Tourist visa applications from China have dropped by up to 80 percent during the past three months, a leading newspaper The Australian reports on Monday.
Chinese visitor numbers were down as much as 80 percent over the past three months after concerns over A/H1N1 flu and the global recession. In June, the numbers were down by 21 percent compared with the same period in 2008.
Incoming tourist applications from China - Australia's fastest- growing tourism market - have collapsed by up to 80 percent over the past three months, putting in doubt a forecast jump in numbers from the country of 6.4 percent this year, the report said.
In June, arrivals of total visitors from across northeast Asia fell 26 percent.

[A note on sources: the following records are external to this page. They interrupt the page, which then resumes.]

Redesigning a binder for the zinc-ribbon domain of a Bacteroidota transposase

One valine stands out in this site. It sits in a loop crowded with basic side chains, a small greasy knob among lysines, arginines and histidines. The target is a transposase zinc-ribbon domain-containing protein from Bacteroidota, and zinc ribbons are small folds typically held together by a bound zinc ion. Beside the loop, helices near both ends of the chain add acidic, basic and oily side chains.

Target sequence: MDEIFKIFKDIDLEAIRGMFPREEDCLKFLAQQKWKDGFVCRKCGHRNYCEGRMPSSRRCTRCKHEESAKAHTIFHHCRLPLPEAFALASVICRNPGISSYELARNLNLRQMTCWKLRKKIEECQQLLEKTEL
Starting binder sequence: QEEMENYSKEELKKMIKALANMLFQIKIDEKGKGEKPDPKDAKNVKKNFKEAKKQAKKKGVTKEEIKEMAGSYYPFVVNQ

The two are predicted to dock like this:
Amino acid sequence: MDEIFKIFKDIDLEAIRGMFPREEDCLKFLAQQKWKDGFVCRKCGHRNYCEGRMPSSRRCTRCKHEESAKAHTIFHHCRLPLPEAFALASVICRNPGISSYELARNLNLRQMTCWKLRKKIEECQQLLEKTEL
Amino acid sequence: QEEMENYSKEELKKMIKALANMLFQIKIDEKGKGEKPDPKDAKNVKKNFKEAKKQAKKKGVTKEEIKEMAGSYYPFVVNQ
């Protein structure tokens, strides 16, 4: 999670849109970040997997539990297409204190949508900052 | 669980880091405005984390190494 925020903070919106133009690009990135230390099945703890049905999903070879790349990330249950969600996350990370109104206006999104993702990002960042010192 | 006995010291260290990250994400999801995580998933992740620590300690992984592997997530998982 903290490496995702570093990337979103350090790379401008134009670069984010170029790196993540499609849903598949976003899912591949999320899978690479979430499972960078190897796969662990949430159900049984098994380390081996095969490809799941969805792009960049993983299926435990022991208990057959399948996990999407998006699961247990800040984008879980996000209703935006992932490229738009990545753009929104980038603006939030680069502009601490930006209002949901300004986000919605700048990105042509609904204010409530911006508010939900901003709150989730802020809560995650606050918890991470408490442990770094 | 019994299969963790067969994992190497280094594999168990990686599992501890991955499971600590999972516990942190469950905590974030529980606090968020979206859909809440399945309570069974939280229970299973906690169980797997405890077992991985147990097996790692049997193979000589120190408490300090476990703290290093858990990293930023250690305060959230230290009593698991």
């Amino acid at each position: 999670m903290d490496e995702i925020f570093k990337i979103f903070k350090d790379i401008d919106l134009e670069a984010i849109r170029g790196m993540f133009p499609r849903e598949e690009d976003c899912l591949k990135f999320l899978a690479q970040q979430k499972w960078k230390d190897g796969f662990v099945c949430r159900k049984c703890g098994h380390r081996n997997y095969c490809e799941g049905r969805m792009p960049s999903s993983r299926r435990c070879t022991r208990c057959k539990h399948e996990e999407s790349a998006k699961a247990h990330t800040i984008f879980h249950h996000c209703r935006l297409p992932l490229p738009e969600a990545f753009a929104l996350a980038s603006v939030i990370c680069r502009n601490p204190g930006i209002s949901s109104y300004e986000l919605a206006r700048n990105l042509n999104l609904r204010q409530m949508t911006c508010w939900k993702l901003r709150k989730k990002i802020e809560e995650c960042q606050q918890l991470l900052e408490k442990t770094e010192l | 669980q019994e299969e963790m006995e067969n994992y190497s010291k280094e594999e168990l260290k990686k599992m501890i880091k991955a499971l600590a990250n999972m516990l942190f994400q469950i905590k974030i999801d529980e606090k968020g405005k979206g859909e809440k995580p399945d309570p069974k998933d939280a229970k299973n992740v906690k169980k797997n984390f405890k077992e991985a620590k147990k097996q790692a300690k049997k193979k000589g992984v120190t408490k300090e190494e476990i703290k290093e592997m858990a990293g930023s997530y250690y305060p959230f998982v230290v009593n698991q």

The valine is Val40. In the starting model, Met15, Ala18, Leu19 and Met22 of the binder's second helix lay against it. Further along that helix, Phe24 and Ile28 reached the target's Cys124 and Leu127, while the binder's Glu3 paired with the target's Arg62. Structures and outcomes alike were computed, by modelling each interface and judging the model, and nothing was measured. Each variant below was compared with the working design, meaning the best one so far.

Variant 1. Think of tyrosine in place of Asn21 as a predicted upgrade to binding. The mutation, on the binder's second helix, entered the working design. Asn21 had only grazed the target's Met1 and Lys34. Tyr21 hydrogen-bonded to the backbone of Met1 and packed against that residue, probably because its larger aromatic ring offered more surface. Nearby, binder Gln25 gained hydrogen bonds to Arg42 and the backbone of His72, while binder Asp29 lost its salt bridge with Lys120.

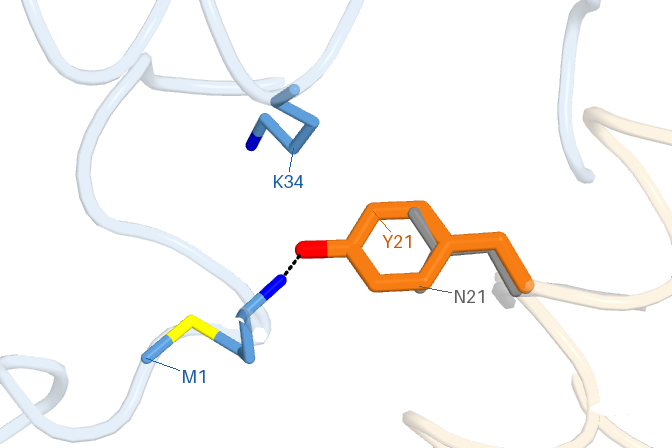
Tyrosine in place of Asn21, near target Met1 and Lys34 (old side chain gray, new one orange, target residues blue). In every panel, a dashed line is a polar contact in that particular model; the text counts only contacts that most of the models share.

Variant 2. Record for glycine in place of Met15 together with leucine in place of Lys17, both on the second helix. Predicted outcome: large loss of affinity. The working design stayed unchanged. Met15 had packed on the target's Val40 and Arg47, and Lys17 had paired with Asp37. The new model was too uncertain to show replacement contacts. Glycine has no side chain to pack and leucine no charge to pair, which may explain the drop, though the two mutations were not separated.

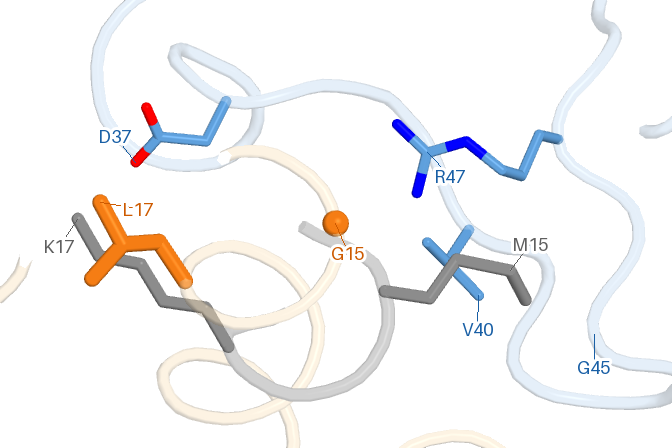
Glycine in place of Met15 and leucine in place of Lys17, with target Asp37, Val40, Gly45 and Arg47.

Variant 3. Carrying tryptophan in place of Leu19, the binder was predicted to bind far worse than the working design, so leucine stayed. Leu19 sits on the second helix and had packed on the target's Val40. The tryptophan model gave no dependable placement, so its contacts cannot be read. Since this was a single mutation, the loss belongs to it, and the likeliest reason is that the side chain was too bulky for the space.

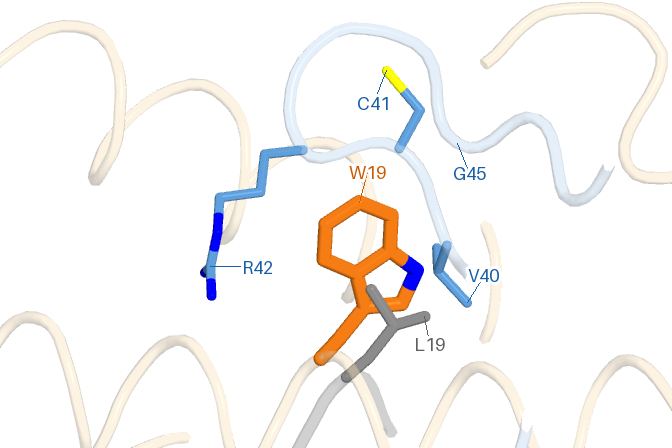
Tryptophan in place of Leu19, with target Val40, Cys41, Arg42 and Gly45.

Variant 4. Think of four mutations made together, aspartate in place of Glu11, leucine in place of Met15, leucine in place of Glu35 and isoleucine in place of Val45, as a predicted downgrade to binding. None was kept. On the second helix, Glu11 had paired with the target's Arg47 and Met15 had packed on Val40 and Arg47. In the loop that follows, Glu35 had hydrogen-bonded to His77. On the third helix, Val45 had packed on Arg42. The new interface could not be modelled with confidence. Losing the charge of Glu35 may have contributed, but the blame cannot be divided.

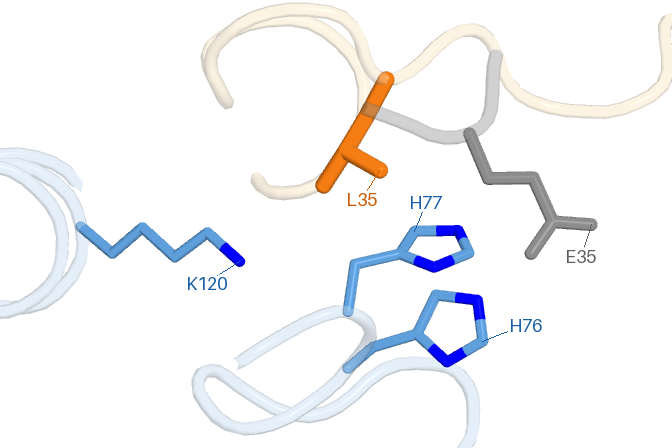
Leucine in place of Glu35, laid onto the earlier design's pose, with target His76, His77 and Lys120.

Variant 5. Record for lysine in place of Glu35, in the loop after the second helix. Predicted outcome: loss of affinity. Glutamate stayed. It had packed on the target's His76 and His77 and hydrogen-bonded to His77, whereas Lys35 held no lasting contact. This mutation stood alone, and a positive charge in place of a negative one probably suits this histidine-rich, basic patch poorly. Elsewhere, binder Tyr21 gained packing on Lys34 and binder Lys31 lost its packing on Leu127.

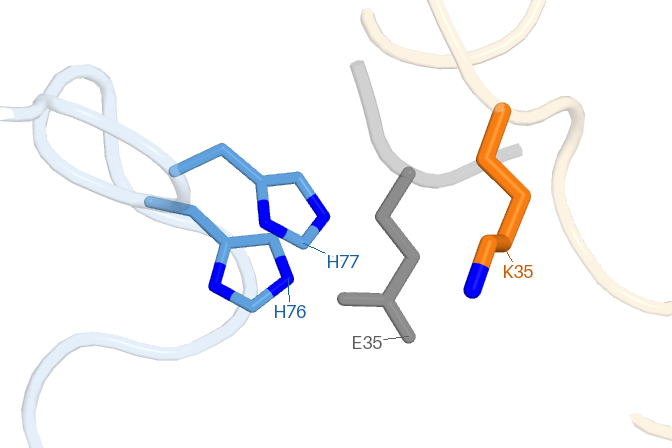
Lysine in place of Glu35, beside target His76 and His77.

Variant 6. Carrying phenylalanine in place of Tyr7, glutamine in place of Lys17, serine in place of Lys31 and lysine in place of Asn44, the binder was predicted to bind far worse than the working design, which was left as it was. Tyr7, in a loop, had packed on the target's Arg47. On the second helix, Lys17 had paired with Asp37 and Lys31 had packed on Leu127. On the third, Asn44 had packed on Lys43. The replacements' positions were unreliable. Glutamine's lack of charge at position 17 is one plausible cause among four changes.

Last year, 356,000 Chinese visited Australia, spending a total of 2.2 billion Australian dollars (1.8 billion U.S. dollars). In the four months to April this year, just prior to the first confirmed case of A/H1N1 influenza in Sydney, 166,300 Chinese visitors had entered Australia, a six-percent increase on the same period last year.
By May, as Australia became one of the first countries in the world to be hard hit by the fast-spreading virus, 30 to 50 percent of bookings at agents in Beijing and Shanghai had been canceled.
In 2008, the top five origins for visitors to Australia were New Zealand, the United Kingdom, Japan, the United States and China. Tourism Australia's executive general manager for the eastern hemisphere Richard Beere said previously Australia was the first western nation to receive approved destination status from China 10 years ago and the market had been developing ever since.